Восемьсот девять дней. Именно столько я нахожусь в чужом городе,
пытаясь восстановить свою жизнь по крупицам, которые от неё
остались.
Я закрыла маленький блокнот, в котором хранила календарики с
зарисованными синими чернилами числами, и, отложив ручку, невесело
усмехнулась – моё существование настолько жалкое, что я считаю дни
с самого момента отъезда. Маме и брату вру, что меня всё
устраивает, но кто бы знал, что творится в моей душе… Там дыра.

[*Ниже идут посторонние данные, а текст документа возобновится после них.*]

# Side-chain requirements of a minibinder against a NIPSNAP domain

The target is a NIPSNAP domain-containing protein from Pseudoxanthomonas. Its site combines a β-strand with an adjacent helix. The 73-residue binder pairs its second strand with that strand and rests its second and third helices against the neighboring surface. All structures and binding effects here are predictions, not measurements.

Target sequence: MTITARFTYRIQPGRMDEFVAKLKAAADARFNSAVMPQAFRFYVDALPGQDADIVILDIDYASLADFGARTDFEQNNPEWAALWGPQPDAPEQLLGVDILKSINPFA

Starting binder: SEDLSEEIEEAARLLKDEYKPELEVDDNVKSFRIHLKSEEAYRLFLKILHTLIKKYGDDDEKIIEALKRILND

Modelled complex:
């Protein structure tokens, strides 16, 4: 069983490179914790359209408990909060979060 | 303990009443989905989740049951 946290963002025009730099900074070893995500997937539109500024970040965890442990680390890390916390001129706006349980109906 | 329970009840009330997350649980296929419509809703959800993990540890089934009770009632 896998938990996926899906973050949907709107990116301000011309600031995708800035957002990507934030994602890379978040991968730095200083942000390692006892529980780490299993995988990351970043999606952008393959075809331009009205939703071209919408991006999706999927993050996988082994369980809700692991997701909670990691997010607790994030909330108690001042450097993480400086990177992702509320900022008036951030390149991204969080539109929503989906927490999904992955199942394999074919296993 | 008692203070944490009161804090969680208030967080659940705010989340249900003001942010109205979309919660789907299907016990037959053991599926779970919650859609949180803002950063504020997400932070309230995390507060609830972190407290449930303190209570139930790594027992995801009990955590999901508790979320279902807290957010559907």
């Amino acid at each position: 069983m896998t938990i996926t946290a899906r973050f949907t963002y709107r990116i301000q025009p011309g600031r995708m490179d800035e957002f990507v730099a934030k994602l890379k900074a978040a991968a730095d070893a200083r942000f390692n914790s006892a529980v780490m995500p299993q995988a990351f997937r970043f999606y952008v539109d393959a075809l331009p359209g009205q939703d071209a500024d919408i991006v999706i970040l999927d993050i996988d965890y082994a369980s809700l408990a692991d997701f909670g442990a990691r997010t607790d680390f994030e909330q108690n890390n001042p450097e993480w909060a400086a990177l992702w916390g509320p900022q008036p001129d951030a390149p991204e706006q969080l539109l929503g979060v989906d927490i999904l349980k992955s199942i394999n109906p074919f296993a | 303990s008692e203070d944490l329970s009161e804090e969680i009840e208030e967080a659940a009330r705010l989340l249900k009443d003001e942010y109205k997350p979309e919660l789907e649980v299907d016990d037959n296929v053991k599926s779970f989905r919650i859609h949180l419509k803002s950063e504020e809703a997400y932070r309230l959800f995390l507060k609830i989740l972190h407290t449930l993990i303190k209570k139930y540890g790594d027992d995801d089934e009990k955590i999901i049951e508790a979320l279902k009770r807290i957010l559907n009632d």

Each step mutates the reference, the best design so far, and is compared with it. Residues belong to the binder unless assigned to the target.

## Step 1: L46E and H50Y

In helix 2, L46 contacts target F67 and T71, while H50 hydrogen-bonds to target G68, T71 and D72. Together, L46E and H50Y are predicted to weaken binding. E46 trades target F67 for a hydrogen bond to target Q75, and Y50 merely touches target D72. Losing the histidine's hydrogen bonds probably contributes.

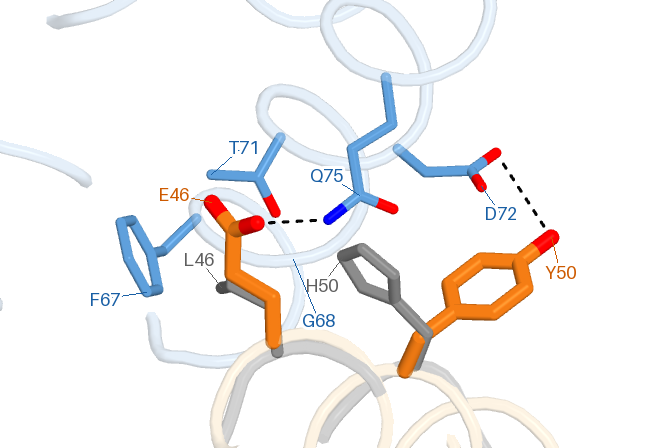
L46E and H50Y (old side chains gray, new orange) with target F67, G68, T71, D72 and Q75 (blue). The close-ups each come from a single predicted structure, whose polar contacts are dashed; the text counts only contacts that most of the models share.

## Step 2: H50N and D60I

Словно насквозь пролетела пуля и не оставила внутри ничего
живого.
На мягкой обложке виднеются расплывчатые следы высохших слёз, и
я прохожусь по ним пальцами в немом молчании. Первый год я плакала
каждый день, зачёркивая даты, и воскрешая в памяти всё то хорошее,
что когда-либо у меня было: семья, друзья, любимый человек. Это всё
у меня отобрали в один миг, и я осталась один на один со своей
болью.
Когда-то я была совершенно другой. Я любила жизнь.

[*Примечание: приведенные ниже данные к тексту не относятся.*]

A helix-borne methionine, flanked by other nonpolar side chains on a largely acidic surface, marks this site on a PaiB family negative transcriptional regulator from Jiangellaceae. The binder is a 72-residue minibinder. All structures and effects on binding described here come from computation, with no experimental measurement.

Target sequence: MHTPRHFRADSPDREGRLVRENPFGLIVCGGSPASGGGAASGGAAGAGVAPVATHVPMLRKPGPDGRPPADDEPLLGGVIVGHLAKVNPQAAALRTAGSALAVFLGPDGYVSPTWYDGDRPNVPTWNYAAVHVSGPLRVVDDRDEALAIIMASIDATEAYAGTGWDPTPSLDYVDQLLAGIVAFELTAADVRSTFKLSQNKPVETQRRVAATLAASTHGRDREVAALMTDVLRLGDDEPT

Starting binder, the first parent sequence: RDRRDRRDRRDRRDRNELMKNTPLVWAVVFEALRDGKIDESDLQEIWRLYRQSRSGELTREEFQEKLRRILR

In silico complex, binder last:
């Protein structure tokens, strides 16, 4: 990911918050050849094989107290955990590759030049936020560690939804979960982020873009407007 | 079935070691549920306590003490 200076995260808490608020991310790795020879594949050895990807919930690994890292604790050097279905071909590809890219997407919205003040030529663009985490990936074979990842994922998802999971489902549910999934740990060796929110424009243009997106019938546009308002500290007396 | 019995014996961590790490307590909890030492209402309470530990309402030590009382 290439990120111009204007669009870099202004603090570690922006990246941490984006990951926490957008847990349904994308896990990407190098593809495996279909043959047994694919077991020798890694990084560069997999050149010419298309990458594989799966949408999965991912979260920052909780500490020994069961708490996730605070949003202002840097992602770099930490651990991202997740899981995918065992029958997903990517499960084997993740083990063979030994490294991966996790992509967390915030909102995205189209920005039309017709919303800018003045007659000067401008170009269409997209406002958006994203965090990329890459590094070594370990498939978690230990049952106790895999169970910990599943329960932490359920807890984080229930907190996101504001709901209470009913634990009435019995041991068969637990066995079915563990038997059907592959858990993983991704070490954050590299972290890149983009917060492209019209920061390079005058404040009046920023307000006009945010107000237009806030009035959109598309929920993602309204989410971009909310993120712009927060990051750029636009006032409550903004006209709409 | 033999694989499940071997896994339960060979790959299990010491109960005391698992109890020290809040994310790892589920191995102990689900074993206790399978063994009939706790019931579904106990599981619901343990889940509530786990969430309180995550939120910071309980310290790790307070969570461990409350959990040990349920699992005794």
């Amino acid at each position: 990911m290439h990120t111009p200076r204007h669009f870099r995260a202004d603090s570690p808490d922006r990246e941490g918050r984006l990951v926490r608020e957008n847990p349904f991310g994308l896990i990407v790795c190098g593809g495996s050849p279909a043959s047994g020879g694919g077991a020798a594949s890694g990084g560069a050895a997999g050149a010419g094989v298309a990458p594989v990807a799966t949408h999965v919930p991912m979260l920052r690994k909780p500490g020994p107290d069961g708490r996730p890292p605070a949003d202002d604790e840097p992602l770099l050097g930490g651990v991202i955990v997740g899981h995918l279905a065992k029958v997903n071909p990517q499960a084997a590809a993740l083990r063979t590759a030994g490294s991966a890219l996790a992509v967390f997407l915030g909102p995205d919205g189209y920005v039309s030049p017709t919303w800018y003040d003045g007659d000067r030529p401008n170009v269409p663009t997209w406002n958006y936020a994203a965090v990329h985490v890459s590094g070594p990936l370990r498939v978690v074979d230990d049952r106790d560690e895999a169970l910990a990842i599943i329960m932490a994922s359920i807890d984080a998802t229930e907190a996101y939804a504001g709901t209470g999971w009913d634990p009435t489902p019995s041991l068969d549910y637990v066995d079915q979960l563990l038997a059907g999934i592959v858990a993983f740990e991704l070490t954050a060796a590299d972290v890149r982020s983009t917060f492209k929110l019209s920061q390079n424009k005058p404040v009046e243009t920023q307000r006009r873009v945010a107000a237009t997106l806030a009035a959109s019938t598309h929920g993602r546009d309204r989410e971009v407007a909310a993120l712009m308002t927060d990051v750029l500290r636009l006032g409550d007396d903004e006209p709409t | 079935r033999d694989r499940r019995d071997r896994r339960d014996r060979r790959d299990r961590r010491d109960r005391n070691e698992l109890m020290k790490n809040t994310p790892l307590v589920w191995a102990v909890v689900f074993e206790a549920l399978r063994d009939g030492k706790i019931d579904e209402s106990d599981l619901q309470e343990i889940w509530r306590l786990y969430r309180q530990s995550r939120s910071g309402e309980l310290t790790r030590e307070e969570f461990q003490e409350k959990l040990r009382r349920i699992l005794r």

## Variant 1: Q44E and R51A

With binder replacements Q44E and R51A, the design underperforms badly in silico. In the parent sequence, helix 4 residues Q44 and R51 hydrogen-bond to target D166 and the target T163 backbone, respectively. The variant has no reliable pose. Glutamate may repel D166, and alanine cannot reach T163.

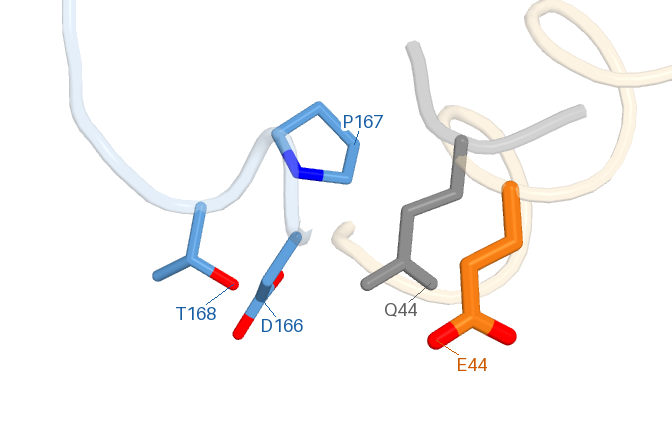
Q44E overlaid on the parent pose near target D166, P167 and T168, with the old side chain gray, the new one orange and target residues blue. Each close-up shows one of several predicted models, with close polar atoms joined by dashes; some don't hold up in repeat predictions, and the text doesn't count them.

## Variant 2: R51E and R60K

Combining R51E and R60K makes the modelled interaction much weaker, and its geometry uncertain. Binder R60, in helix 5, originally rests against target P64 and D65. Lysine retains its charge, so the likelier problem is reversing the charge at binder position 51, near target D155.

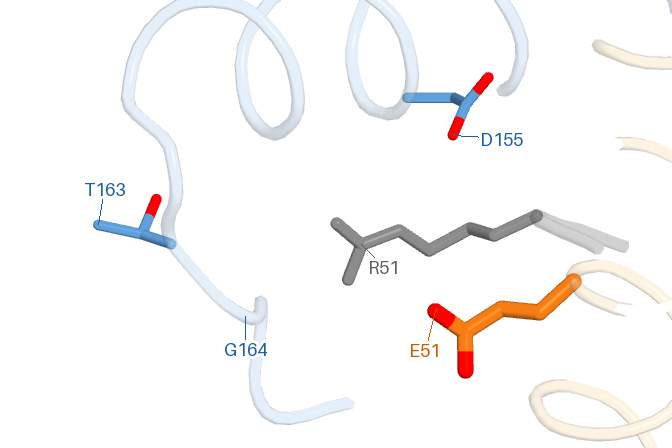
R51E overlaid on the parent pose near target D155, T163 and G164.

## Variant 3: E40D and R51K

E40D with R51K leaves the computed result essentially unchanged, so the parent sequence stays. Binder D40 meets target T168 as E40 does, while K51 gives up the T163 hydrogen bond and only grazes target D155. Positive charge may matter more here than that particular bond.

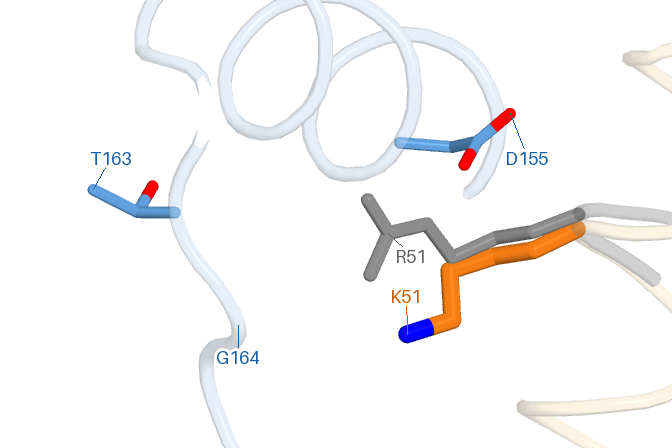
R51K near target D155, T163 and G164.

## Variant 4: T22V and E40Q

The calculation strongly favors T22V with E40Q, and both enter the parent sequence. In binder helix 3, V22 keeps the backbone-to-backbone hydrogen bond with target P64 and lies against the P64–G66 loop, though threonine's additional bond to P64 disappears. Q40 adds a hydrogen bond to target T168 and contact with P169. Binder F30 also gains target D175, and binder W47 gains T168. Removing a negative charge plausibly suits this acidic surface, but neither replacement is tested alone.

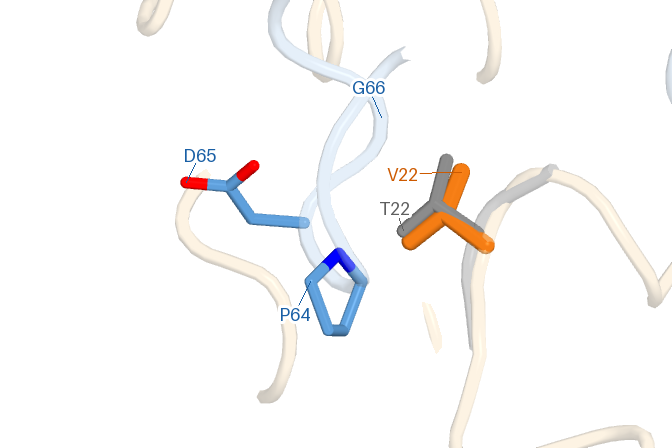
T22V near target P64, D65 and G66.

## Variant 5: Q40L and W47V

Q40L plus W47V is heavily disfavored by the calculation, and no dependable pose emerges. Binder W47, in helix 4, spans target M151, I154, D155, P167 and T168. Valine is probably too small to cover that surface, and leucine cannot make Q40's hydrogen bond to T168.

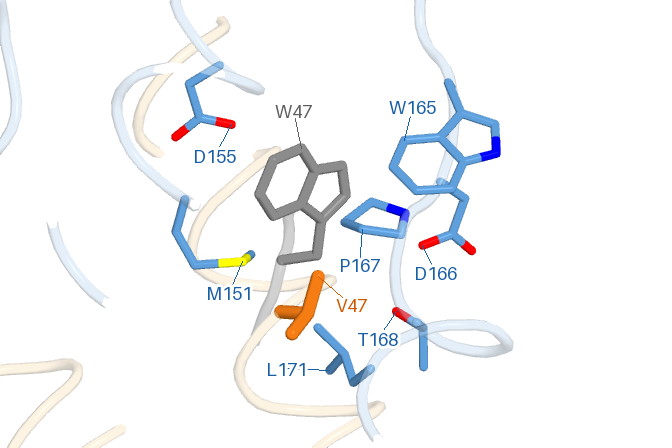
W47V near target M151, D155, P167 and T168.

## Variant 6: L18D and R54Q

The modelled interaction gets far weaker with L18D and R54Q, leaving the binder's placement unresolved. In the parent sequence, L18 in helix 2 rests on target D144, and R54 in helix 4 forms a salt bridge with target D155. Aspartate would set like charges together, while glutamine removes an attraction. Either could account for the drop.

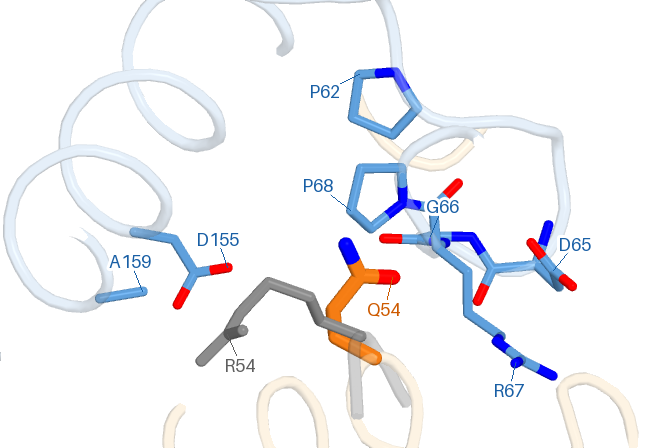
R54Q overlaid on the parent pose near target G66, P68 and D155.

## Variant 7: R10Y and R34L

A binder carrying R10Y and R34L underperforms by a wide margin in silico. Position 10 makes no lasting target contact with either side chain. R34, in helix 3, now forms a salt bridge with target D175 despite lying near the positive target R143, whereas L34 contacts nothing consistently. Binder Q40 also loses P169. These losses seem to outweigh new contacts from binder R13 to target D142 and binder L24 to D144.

Но теперь в моём сердце зияла глубокая рана. Она болела даже
сейчас, спустя два с половиной года, хотя выносить эту тяжесть
стало намного легче. Больше я не плачу изо дня в день, сожалея о
том, что у меня могло бы быть, - с улыбкой на лице вспоминаю то,
что было. Больше я не шарахаюсь от людей, - просто не обращаю ни на
кого особого внимания. В принципе, за последний год-полтора моя
жизнь стала вполне сносной, и я постепенно привыкала к тому, что
такой она будет всегда – тихой, спокойной и ничем не
примечательной.
Хоть и считалась я в университете отшельником, и друзей не
нажила, в учёбе шла не хуже других. Всегда закрывала экзамены в
срок, зачёты сдавала на отлично. Преподаватели ко мне относились с
уважением, и в этом я находила огромные плюсы.
Думала: вот, через два года получу диплом и пойду работать в
школу, возможно даже в интернат. Всю жизнь буду посвящать
творчеству и детям.
Детей я любила, и с горечью в сердце часто думала о том, что
своих никогда не рожу. Эту привилегию у меня отняли… Что ж, зато
буду делиться теплом с теми, кто в этом нуждается.
Дверь в мою комнату тихо приоткрылась, и на пороге появилась
хозяйка квартиры. Она была хорошим человеком, и никогда не
навязывала своё присутствие. Но и меня из виду не выпускала после
одного случая, за который мне, честно признаться, до сих пор стыдно
перед мамой и Пашей. Да и перед самой Валентиной Алексеевной,
конечно. Но сейчас не об этом. Потоптавшись на пороге, Валентина
Алексеевна позвала меня к столу. На дворе уже был поздний вечер, но
за весь день у меня во рту почти не было ни крошки, кроме лёгкого
овощного супа в университетской столовой. Зная мой аппетит, а
точнее почти полное его отсутствие, женщина всячески пыталась меня
чем-то подкормить. То пирожки испечёт, то фирменный медовик, то
булочки с сахаром, и всем меня угощает. А я из вежливости съем один
кусочек и ухожу в свою комнату. Уверенна, готовит она хорошо, но
мне настолько всё было безразлично в моём нынешнем окружении, что я
не ощущала ни вкуса, ни запаха. И этот раз не отличался от
предыдущих. Попробовав фирменное печенье и сделав пару глотков
сладкого чаю, я поблагодарила Валентину Алексеевну за заботу и
встала из-за стола. За стенкой послышался звук телефонного звонка,
и я без промедления ушла обратно.
Закрыв за собой деревянную дверь, я подняла смартфон с
застеленной бежевым покрывалом кровати, и нажала на зелёную
кнопку.
Мы с Пашей каждый вечер созванивались примерно в это же время,
но сейчас почему-то, после его «Алло» по позвонку прошёлся
неприятный холодок. Я насторожилась.
- Паш, всё нормально? – спросила я, надеясь на то, что шестое
чувство меня подводит.
- Мама в больнице, - ответил брат, и я медленно осела на пол. Я
так надеялась, что до этого не дойдёт!